_Task objective_. Filter these entries, keeping only lines that hold the word "those".

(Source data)
****

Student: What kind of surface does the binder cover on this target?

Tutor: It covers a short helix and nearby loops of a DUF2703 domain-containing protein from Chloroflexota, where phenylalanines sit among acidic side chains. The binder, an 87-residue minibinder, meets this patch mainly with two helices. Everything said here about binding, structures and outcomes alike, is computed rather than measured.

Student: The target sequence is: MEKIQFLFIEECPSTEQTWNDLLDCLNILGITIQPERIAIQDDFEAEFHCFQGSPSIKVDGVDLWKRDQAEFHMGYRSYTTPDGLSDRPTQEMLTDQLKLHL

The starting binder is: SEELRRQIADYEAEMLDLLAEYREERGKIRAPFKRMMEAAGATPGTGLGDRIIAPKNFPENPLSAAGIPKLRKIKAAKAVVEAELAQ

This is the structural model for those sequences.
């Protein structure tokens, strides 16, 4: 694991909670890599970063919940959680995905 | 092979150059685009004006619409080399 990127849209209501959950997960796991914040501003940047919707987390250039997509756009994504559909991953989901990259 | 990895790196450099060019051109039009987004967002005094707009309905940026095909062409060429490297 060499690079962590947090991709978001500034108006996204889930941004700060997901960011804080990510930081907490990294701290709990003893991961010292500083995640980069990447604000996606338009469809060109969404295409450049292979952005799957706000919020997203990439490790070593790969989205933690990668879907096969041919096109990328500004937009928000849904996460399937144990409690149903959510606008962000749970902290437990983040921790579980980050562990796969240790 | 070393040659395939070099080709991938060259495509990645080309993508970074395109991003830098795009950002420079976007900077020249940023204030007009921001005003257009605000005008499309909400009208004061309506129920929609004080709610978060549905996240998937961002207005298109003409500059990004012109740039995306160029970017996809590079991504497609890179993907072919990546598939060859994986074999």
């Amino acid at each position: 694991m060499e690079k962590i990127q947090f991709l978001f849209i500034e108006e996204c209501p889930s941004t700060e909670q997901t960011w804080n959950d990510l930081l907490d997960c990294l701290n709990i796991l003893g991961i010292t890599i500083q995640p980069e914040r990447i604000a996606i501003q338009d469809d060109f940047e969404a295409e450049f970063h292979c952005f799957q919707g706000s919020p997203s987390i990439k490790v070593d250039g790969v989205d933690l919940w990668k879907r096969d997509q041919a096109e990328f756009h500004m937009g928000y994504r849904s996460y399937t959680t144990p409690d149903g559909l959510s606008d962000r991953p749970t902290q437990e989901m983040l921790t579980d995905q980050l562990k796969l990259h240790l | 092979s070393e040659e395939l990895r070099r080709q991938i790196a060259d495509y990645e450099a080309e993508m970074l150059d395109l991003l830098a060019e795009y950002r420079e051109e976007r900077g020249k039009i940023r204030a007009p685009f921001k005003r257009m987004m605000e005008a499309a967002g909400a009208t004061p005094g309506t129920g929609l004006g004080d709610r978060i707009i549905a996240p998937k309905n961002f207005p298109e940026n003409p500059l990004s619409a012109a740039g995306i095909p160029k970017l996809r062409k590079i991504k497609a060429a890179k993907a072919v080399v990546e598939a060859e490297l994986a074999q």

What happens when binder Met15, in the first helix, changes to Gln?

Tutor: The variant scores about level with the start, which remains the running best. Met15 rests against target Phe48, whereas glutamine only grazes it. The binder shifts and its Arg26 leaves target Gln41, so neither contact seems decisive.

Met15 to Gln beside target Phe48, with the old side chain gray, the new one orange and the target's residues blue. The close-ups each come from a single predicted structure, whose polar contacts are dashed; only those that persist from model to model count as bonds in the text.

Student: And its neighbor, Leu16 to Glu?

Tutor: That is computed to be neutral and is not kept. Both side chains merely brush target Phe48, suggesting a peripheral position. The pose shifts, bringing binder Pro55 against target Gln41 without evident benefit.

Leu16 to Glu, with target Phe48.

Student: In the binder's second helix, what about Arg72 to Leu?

****

_Output_.
This is the structural model for those sequences.
Met15 to Gln beside target Phe48, with the old side chain gray, the new one orange and the target's residues blue. The close-ups each come from a single predicted structure, whose polar contacts are dashed; only those that persist from model to model count as bonds in the text.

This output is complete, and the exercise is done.